What the task requires –
In the copy, include no pictures. Reproduce the rest of the entries exactly.

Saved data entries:

------------------------------------

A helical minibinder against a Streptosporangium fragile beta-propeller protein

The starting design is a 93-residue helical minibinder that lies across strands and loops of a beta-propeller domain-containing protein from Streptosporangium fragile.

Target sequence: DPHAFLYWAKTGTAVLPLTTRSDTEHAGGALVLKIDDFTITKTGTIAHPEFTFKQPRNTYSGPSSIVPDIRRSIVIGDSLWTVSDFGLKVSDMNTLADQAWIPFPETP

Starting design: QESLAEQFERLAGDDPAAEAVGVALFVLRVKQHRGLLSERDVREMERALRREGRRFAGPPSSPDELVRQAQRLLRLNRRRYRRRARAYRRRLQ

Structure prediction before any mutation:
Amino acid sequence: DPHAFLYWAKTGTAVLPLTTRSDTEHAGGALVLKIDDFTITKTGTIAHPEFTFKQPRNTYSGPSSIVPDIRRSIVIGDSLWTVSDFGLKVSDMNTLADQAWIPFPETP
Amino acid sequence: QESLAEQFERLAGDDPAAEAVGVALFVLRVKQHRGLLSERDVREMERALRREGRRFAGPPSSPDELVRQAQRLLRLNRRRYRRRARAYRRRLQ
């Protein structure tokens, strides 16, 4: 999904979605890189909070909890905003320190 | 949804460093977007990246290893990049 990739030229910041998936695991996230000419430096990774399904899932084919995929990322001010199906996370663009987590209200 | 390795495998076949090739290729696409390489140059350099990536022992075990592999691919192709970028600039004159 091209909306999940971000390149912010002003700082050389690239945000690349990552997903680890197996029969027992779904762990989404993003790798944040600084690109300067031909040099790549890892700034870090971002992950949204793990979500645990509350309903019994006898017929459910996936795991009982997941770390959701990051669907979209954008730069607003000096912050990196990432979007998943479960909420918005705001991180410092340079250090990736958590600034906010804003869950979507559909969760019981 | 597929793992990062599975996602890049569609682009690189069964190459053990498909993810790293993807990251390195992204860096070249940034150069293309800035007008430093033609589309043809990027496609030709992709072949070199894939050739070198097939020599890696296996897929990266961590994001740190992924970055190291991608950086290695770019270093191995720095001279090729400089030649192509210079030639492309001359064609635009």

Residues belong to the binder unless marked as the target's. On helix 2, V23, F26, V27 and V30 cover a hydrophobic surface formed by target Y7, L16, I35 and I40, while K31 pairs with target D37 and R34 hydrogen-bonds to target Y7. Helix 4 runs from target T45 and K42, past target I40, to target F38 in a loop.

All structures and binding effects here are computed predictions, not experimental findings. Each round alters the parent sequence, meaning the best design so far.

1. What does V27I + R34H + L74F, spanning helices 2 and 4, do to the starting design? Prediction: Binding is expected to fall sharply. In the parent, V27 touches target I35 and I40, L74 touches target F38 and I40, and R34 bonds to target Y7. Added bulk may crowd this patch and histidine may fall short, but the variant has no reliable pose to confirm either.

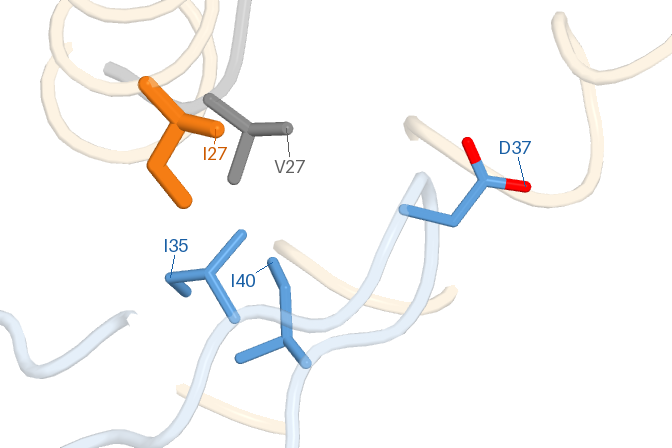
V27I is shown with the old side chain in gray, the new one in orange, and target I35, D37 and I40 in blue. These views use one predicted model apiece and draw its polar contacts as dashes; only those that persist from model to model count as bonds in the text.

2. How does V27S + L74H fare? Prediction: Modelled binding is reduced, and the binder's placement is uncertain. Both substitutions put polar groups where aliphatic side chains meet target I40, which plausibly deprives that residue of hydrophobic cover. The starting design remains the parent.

------------------------------------

Solved problem –
A helical minibinder against a Streptosporangium fragile beta-propeller protein

The starting design is a 93-residue helical minibinder that lies across strands and loops of a beta-propeller domain-containing protein from Streptosporangium fragile.

Target sequence: DPHAFLYWAKTGTAVLPLTTRSDTEHAGGALVLKIDDFTITKTGTIAHPEFTFKQPRNTYSGPSSIVPDIRRSIVIGDSLWTVSDFGLKVSDMNTLADQAWIPFPETP

Starting design: QESLAEQFERLAGDDPAAEAVGVALFVLRVKQHRGLLSERDVREMERALRREGRRFAGPPSSPDELVRQAQRLLRLNRRRYRRRARAYRRRLQ

Structure prediction before any mutation:
Amino acid sequence: DPHAFLYWAKTGTAVLPLTTRSDTEHAGGALVLKIDDFTITKTGTIAHPEFTFKQPRNTYSGPSSIVPDIRRSIVIGDSLWTVSDFGLKVSDMNTLADQAWIPFPETP
Amino acid sequence: QESLAEQFERLAGDDPAAEAVGVALFVLRVKQHRGLLSERDVREMERALRREGRRFAGPPSSPDELVRQAQRLLRLNRRRYRRRARAYRRRLQ
């Protein structure tokens, strides 16, 4: 999904979605890189909070909890905003320190 | 949804460093977007990246290893990049 990739030229910041998936695991996230000419430096990774399904899932084919995929990322001010199906996370663009987590209200 | 390795495998076949090739290729696409390489140059350099990536022992075990592999691919192709970028600039004159 091209909306999940971000390149912010002003700082050389690239945000690349990552997903680890197996029969027992779904762990989404993003790798944040600084690109300067031909040099790549890892700034870090971002992950949204793990979500645990509350309903019994006898017929459910996936795991009982997941770390959701990051669907979209954008730069607003000096912050990196990432979007998943479960909420918005705001991180410092340079250090990736958590600034906010804003869950979507559909969760019981 | 597929793992990062599975996602890049569609682009690189069964190459053990498909993810790293993807990251390195992204860096070249940034150069293309800035007008430093033609589309043809990027496609030709992709072949070199894939050739070198097939020599890696296996897929990266961590994001740190992924970055190291991608950086290695770019270093191995720095001279090729400089030649192509210079030639492309001359064609635009």

Residues belong to the binder unless marked as the target's. On helix 2, V23, F26, V27 and V30 cover a hydrophobic surface formed by target Y7, L16, I35 and I40, while K31 pairs with target D37 and R34 hydrogen-bonds to target Y7. Helix 4 runs from target T45 and K42, past target I40, to target F38 in a loop.

All structures and binding effects here are computed predictions, not experimental findings. Each round alters the parent sequence, meaning the best design so far.

1. What does V27I + R34H + L74F, spanning helices 2 and 4, do to the starting design? Prediction: Binding is expected to fall sharply. In the parent, V27 touches target I35 and I40, L74 touches target F38 and I40, and R34 bonds to target Y7. Added bulk may crowd this patch and histidine may fall short, but the variant has no reliable pose to confirm either.

V27I is shown with the old side chain in gray, the new one in orange, and target I35, D37 and I40 in blue. These views use one predicted model apiece and draw its polar contacts as dashes; only those that persist from model to model count as bonds in the text.

2. How does V27S + L74H fare? Prediction: Modelled binding is reduced, and the binder's placement is uncertain. Both substitutions put polar groups where aliphatic side chains meet target I40, which plausibly deprives that residue of hydrophobic cover. The starting design remains the parent.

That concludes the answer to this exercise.